** Your instructions **
The entries underneath need to be duplicated exactly, with none omitted.

[Excerpts from a dataset]
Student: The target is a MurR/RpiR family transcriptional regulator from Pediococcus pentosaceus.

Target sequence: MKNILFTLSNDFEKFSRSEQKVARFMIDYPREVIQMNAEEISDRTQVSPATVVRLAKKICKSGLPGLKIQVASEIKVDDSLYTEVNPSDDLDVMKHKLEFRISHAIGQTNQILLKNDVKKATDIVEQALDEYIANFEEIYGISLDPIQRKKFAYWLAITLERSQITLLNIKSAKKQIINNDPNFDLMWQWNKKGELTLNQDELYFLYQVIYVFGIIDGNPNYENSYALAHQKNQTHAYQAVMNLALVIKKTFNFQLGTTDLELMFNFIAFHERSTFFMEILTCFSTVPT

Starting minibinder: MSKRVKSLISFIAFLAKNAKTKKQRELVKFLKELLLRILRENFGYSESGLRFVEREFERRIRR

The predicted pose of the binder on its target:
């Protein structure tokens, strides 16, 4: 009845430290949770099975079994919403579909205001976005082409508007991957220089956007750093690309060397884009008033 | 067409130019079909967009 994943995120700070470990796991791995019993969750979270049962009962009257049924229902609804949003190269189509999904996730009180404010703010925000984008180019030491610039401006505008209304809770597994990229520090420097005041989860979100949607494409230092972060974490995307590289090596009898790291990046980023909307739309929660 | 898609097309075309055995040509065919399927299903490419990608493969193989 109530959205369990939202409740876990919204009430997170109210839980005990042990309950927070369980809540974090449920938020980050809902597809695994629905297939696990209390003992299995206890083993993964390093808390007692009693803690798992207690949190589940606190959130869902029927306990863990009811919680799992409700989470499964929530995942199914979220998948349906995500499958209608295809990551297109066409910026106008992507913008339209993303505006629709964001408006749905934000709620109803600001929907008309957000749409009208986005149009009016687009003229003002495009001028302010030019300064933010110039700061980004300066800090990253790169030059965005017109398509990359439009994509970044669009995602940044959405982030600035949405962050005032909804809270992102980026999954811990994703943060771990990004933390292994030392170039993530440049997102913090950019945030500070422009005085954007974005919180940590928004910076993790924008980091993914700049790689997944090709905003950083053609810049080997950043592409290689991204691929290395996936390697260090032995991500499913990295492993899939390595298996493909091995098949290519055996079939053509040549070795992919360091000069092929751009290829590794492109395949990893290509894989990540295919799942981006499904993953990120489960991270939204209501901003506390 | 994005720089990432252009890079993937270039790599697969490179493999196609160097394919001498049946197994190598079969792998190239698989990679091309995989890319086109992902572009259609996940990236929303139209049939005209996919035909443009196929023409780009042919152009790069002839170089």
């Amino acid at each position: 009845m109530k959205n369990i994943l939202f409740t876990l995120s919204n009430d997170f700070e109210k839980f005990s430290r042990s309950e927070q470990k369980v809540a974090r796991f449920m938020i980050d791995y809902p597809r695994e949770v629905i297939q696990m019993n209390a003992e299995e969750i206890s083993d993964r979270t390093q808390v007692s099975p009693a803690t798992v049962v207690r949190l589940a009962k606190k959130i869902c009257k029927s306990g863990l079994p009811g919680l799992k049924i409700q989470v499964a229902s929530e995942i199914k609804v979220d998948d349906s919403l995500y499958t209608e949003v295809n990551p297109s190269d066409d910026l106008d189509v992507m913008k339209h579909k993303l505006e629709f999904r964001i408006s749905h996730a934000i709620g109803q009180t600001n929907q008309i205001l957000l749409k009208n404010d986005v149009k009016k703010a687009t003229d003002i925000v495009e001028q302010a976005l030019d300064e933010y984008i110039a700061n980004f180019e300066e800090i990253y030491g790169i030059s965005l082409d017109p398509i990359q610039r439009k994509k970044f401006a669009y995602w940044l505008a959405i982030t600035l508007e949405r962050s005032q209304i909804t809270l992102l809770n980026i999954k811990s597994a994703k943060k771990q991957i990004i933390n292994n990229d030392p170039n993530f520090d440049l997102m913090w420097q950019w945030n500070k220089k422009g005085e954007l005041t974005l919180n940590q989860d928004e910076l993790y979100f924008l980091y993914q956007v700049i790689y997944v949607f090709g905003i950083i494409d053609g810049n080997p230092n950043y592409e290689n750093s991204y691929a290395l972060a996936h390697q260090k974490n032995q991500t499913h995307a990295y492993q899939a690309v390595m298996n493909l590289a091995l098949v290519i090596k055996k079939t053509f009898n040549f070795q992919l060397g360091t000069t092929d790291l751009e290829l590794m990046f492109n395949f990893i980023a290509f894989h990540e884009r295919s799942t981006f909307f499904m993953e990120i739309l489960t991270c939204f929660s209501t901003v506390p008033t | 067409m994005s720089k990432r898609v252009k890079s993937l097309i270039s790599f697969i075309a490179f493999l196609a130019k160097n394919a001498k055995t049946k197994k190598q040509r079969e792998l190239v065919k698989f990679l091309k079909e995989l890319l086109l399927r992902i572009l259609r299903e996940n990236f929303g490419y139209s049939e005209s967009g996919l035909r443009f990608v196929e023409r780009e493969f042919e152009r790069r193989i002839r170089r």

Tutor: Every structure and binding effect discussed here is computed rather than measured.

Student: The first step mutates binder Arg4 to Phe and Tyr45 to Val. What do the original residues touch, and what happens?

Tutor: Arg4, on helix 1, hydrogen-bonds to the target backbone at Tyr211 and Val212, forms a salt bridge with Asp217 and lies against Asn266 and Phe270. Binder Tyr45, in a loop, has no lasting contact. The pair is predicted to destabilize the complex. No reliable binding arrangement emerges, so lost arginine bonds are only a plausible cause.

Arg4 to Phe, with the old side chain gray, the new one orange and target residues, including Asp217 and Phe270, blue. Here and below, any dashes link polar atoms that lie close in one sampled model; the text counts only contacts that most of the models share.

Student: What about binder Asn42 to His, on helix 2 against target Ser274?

** Completed task **
Student: The target is a MurR/RpiR family transcriptional regulator from Pediococcus pentosaceus.

Target sequence: MKNILFTLSNDFEKFSRSEQKVARFMIDYPREVIQMNAEEISDRTQVSPATVVRLAKKICKSGLPGLKIQVASEIKVDDSLYTEVNPSDDLDVMKHKLEFRISHAIGQTNQILLKNDVKKATDIVEQALDEYIANFEEIYGISLDPIQRKKFAYWLAITLERSQITLLNIKSAKKQIINNDPNFDLMWQWNKKGELTLNQDELYFLYQVIYVFGIIDGNPNYENSYALAHQKNQTHAYQAVMNLALVIKKTFNFQLGTTDLELMFNFIAFHERSTFFMEILTCFSTVPT

Starting minibinder: MSKRVKSLISFIAFLAKNAKTKKQRELVKFLKELLLRILRENFGYSESGLRFVEREFERRIRR

The predicted pose of the binder on its target:
């Protein structure tokens, strides 16, 4: 009845430290949770099975079994919403579909205001976005082409508007991957220089956007750093690309060397884009008033 | 067409130019079909967009 994943995120700070470990796991791995019993969750979270049962009962009257049924229902609804949003190269189509999904996730009180404010703010925000984008180019030491610039401006505008209304809770597994990229520090420097005041989860979100949607494409230092972060974490995307590289090596009898790291990046980023909307739309929660 | 898609097309075309055995040509065919399927299903490419990608493969193989 109530959205369990939202409740876990919204009430997170109210839980005990042990309950927070369980809540974090449920938020980050809902597809695994629905297939696990209390003992299995206890083993993964390093808390007692009693803690798992207690949190589940606190959130869902029927306990863990009811919680799992409700989470499964929530995942199914979220998948349906995500499958209608295809990551297109066409910026106008992507913008339209993303505006629709964001408006749905934000709620109803600001929907008309957000749409009208986005149009009016687009003229003002495009001028302010030019300064933010110039700061980004300066800090990253790169030059965005017109398509990359439009994509970044669009995602940044959405982030600035949405962050005032909804809270992102980026999954811990994703943060771990990004933390292994030392170039993530440049997102913090950019945030500070422009005085954007974005919180940590928004910076993790924008980091993914700049790689997944090709905003950083053609810049080997950043592409290689991204691929290395996936390697260090032995991500499913990295492993899939390595298996493909091995098949290519055996079939053509040549070795992919360091000069092929751009290829590794492109395949990893290509894989990540295919799942981006499904993953990120489960991270939204209501901003506390 | 994005720089990432252009890079993937270039790599697969490179493999196609160097394919001498049946197994190598079969792998190239698989990679091309995989890319086109992902572009259609996940990236929303139209049939005209996919035909443009196929023409780009042919152009790069002839170089």
């Amino acid at each position: 009845m109530k959205n369990i994943l939202f409740t876990l995120s919204n009430d997170f700070e109210k839980f005990s430290r042990s309950e927070q470990k369980v809540a974090r796991f449920m938020i980050d791995y809902p597809r695994e949770v629905i297939q696990m019993n209390a003992e299995e969750i206890s083993d993964r979270t390093q808390v007692s099975p009693a803690t798992v049962v207690r949190l589940a009962k606190k959130i869902c009257k029927s306990g863990l079994p009811g919680l799992k049924i409700q989470v499964a229902s929530e995942i199914k609804v979220d998948d349906s919403l995500y499958t209608e949003v295809n990551p297109s190269d066409d910026l106008d189509v992507m913008k339209h579909k993303l505006e629709f999904r964001i408006s749905h996730a934000i709620g109803q009180t600001n929907q008309i205001l957000l749409k009208n404010d986005v149009k009016k703010a687009t003229d003002i925000v495009e001028q302010a976005l030019d300064e933010y984008i110039a700061n980004f180019e300066e800090i990253y030491g790169i030059s965005l082409d017109p398509i990359q610039r439009k994509k970044f401006a669009y995602w940044l505008a959405i982030t600035l508007e949405r962050s005032q209304i909804t809270l992102l809770n980026i999954k811990s597994a994703k943060k771990q991957i990004i933390n292994n990229d030392p170039n993530f520090d440049l997102m913090w420097q950019w945030n500070k220089k422009g005085e954007l005041t974005l919180n940590q989860d928004e910076l993790y979100f924008l980091y993914q956007v700049i790689y997944v949607f090709g905003i950083i494409d053609g810049n080997p230092n950043y592409e290689n750093s991204y691929a290395l972060a996936h390697q260090k974490n032995q991500t499913h995307a990295y492993q899939a690309v390595m298996n493909l590289a091995l098949v290519i090596k055996k079939t053509f009898n040549f070795q992919l060397g360091t000069t092929d790291l751009e290829l590794m990046f492109n395949f990893i980023a290509f894989h990540e884009r295919s799942t981006f909307f499904m993953e990120i739309l489960t991270c939204f929660s209501t901003v506390p008033t | 067409m994005s720089k990432r898609v252009k890079s993937l097309i270039s790599f697969i075309a490179f493999l196609a130019k160097n394919a001498k055995t049946k197994k190598q040509r079969e792998l190239v065919k698989f990679l091309k079909e995989l890319l086109l399927r992902i572009l259609r299903e996940n990236f929303g490419y139209s049939e005209s967009g996919l035909r443009f990608v196929e023409r780009e493969f042919e152009r790069r193989i002839r170089r």

Tutor: Every structure and binding effect discussed here is computed rather than measured.

Student: The first step mutates binder Arg4 to Phe and Tyr45 to Val. What do the original residues touch, and what happens?

Tutor: Arg4, on helix 1, hydrogen-bonds to the target backbone at Tyr211 and Val212, forms a salt bridge with Asp217 and lies against Asn266 and Phe270. Binder Tyr45, in a loop, has no lasting contact. The pair is predicted to destabilize the complex. No reliable binding arrangement emerges, so lost arginine bonds are only a plausible cause.

Arg4 to Phe, with the old side chain gray, the new one orange and target residues, including Asp217 and Phe270, blue. Here and below, any dashes link polar atoms that lie close in one sampled model; the text counts only contacts that most of the models share.

Student: What about binder Asn42 to His, on helix 2 against target Ser274?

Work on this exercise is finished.